What the Fed rate hike means for your finances

Austin Powers Fed Rate Hike

On Wednesday, Federal Reserve Chair Janet Yellen announced that the fed is raising the federal funds rate by a quarter of a percentage point to a range of 0.5 percent to 0.75 percent. The move could end up helping savers and hurting borrowers with credit card debt and adjustable mortgages. However, most Americans likely won’t feel very large impact unless the Fed rate hike is followed by several more.

5 ways the Fed rate hike will impact your personal finances

1. Credit card rate will rise with the Fed rate hike

The vast majority of credit cards are variable interest rate card that are tied directly to the prime rate. The prime rate is about 3 percentage points above the federal funds rate. So when the federal funds rate changes, the prime rate follows – meaning credit card rates are moving too.

So the Federal Reserve increasing interest rates will make it a bit more expensive for you to borrow money with a credit card.

2. Savings rates will go up a bit

 

CD and savings rates generally follow the short-term interest rates that track the Federal funds rate. However, it’s not an exact correlation –  Treasury yields and other economic factors also influence rates on long-term CDs.

3. Auto loans are going to be a little more expensive

As mentioned above, the federal funds rate largely influences short-term interest rates, however it does have an impact on medium-term loans like auto loans.

And lenders will price auto loans relative to the prime rate, which tends to move with the federal funds rate.

4. Mortgage rates likely won’t be influenced much by Fed rate hike

While the Federal Reserve has an indirect influence on mortgages, mortgage rates are dictated the bond market – mostly the 10 year Treasury.

Sometimes mortgage rates go up when the Fed increases short-term rates. This time mortgage rates increased in anticipation of a Fed rate hike.

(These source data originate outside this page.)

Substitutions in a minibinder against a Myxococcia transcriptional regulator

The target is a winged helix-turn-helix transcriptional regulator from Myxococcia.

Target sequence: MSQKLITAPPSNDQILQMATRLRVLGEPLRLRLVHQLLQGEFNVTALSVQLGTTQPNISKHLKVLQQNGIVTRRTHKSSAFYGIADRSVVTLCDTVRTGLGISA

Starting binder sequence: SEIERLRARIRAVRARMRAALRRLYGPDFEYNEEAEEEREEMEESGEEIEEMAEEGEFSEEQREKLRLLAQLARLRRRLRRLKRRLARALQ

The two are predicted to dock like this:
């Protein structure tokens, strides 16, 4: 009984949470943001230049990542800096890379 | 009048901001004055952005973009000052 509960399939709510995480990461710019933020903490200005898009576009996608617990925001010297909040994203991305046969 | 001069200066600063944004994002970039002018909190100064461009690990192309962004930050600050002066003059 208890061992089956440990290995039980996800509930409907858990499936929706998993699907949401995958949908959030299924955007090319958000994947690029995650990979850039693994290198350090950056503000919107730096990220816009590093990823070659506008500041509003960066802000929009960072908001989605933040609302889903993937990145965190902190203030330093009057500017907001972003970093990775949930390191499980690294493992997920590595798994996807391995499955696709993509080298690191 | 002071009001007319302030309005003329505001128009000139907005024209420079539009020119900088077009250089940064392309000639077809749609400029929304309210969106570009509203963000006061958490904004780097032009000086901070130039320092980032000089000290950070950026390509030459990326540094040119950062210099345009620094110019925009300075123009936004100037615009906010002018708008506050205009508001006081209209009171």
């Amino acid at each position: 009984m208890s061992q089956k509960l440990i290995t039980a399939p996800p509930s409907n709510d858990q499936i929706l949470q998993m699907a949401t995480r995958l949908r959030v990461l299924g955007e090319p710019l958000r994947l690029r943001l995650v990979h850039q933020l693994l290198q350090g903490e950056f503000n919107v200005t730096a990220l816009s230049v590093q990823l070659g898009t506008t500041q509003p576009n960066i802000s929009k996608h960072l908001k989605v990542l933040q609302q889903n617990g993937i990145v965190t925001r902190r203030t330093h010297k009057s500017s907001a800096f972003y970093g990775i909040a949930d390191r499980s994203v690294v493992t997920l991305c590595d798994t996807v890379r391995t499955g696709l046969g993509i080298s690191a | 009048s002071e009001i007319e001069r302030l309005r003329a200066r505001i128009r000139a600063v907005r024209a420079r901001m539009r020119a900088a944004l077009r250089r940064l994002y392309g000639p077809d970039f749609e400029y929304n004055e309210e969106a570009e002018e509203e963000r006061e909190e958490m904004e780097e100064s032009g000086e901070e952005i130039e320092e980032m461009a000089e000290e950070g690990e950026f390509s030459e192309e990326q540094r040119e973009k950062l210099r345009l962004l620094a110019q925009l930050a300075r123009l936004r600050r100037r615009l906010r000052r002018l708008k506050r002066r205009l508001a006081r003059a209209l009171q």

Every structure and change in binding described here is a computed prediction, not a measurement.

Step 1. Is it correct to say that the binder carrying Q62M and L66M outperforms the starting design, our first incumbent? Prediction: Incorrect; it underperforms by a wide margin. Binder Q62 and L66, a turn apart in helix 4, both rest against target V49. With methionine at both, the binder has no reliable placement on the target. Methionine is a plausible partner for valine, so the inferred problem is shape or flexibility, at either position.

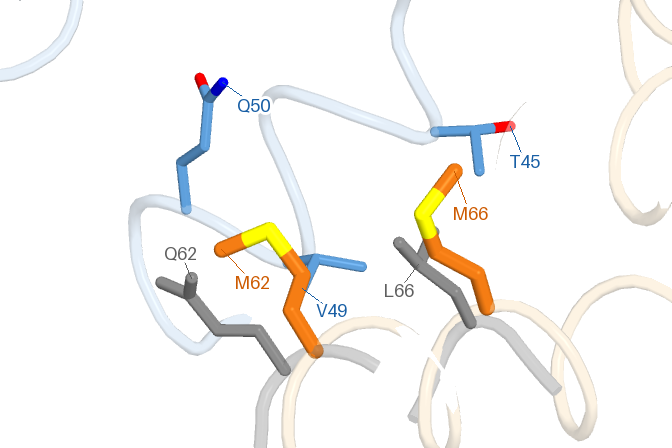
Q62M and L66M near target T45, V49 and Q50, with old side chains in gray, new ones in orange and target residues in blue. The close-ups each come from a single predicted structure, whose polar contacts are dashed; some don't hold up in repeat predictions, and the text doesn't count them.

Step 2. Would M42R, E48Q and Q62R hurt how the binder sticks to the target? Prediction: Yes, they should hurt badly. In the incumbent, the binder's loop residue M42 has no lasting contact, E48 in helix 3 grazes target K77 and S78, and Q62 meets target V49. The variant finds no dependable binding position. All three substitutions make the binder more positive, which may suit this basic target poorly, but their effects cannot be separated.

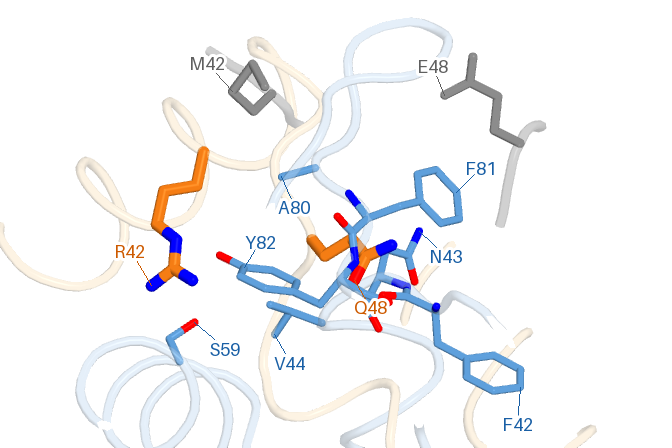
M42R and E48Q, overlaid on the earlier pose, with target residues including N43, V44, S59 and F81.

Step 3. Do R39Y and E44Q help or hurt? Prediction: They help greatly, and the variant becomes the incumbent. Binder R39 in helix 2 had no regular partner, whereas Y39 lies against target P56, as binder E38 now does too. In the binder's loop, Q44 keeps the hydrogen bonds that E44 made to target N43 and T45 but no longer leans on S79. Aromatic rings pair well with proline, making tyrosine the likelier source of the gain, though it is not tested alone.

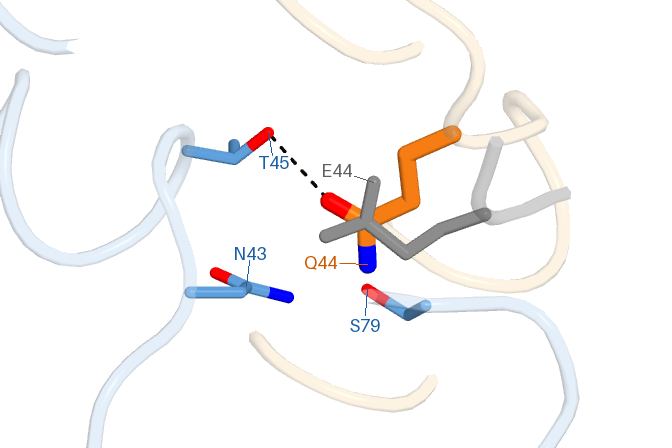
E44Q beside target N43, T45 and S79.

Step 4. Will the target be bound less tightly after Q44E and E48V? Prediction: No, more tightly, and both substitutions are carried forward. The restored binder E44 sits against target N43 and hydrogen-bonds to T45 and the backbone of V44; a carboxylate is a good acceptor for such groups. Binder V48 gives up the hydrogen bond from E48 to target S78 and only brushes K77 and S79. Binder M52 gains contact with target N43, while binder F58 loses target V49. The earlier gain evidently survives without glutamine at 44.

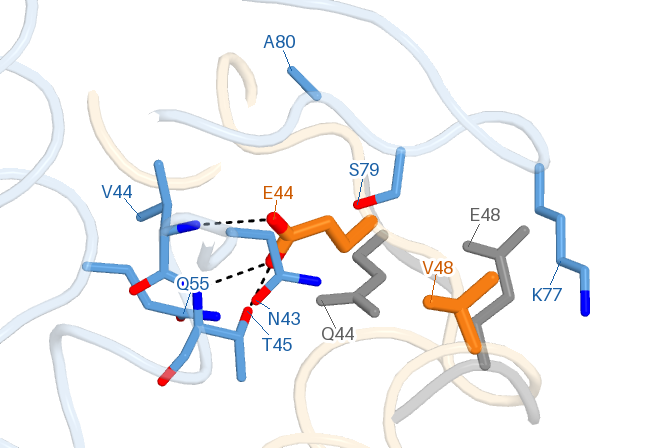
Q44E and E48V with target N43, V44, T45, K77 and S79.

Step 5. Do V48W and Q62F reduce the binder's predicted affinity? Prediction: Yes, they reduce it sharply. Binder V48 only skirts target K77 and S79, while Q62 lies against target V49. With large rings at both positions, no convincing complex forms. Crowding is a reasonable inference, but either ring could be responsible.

However jut because the Fed rate hike won’t won’t be pushing up mortgage rates, doesn’t mean mortgage rates won’t go up. Most housing experts including Mortgage Bankers Association, Fannie Mae, Freddie Mac and the National Association of Realtors expect mortgage rates to rise in 2017.

5. Home equity lines of credit interest rates will go up with Fed rate hike

The home equity line of credit, or HELOC, is linked to the prime rate, so when the Fed raises its target rate, HELOC rates go up too. So if you are looking to tap equity from your home, you will want to carefully compare the cost of a HELOC versus a traditional cashout refinance. Because if the Fed continues to increase interest rates then the cost of your HELOC will also continue to rise.